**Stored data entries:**
+++
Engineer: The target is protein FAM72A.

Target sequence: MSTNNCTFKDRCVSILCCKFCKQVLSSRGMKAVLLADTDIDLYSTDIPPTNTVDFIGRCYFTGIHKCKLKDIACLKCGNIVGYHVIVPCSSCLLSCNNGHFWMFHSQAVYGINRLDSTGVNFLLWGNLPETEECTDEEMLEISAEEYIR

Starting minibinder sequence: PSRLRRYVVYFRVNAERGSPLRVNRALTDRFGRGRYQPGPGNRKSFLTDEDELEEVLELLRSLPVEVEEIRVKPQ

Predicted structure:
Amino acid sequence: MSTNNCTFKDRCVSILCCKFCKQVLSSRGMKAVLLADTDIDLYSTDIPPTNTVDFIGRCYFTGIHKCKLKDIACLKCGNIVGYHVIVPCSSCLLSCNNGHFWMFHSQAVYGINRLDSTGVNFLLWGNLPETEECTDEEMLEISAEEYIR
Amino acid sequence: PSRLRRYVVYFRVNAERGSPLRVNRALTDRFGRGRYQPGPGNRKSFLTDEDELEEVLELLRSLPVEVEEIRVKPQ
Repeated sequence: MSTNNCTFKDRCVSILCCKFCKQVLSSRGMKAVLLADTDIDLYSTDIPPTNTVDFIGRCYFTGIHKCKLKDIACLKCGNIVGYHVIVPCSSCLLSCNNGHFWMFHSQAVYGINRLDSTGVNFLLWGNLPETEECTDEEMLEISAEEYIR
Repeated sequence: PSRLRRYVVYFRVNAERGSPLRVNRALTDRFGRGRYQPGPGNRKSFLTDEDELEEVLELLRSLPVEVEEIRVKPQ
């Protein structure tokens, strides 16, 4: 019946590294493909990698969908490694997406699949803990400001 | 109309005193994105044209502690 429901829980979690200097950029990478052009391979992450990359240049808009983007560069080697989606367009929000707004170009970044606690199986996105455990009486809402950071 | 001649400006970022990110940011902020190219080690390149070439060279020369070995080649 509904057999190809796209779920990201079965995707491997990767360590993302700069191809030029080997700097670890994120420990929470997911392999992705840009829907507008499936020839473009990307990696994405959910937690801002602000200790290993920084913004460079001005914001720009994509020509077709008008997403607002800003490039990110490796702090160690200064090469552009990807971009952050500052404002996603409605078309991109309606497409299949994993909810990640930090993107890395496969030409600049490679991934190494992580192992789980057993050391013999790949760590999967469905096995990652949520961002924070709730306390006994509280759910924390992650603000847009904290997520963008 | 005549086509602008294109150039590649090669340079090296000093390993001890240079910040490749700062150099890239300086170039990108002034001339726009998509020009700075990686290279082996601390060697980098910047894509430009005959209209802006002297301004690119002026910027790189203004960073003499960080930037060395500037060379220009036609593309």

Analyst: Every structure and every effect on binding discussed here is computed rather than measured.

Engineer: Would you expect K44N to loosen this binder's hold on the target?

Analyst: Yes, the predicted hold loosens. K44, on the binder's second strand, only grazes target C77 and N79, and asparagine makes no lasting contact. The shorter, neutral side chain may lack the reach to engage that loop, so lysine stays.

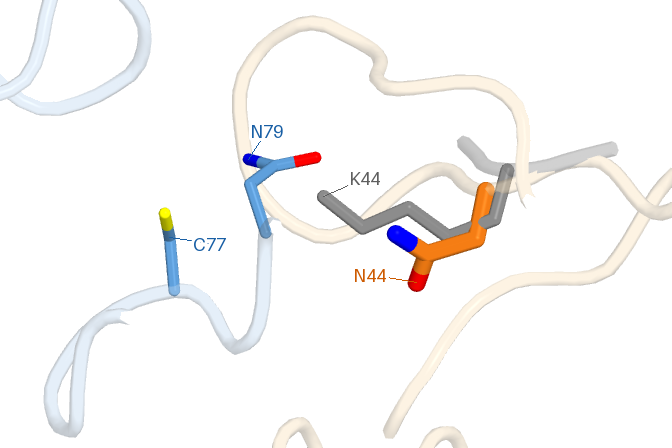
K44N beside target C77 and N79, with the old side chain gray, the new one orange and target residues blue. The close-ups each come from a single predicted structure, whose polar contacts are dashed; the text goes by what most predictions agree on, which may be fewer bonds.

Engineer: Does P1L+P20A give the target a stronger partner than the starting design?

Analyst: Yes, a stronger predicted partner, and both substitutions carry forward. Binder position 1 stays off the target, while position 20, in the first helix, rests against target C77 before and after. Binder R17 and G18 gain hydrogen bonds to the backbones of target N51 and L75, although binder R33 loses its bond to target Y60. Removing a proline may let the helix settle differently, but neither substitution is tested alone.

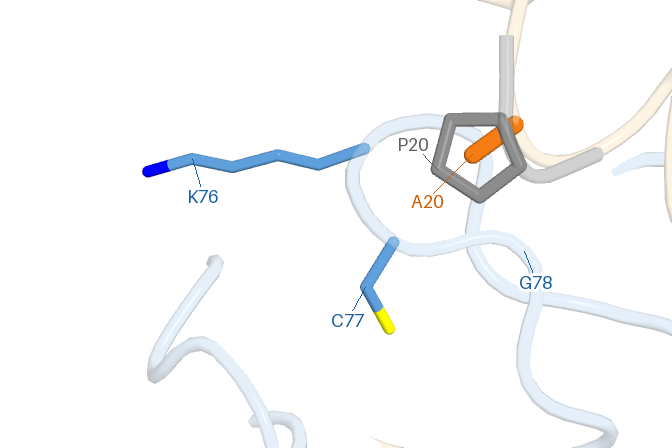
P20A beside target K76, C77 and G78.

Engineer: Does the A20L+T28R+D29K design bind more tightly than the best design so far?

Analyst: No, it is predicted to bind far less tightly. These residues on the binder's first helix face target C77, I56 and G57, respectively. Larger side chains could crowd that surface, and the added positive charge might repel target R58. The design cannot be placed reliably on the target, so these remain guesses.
+++
**Instructions for the task:**
Copy every line of the data where "Amino" is found.

**Expected output:**
Amino acid sequence: MSTNNCTFKDRCVSILCCKFCKQVLSSRGMKAVLLADTDIDLYSTDIPPTNTVDFIGRCYFTGIHKCKLKDIACLKCGNIVGYHVIVPCSSCLLSCNNGHFWMFHSQAVYGINRLDSTGVNFLLWGNLPETEECTDEEMLEISAEEYIR
Amino acid sequence: PSRLRRYVVYFRVNAERGSPLRVNRALTDRFGRGRYQPGPGNRKSFLTDEDELEEVLELLRSLPVEVEEIRVKPQ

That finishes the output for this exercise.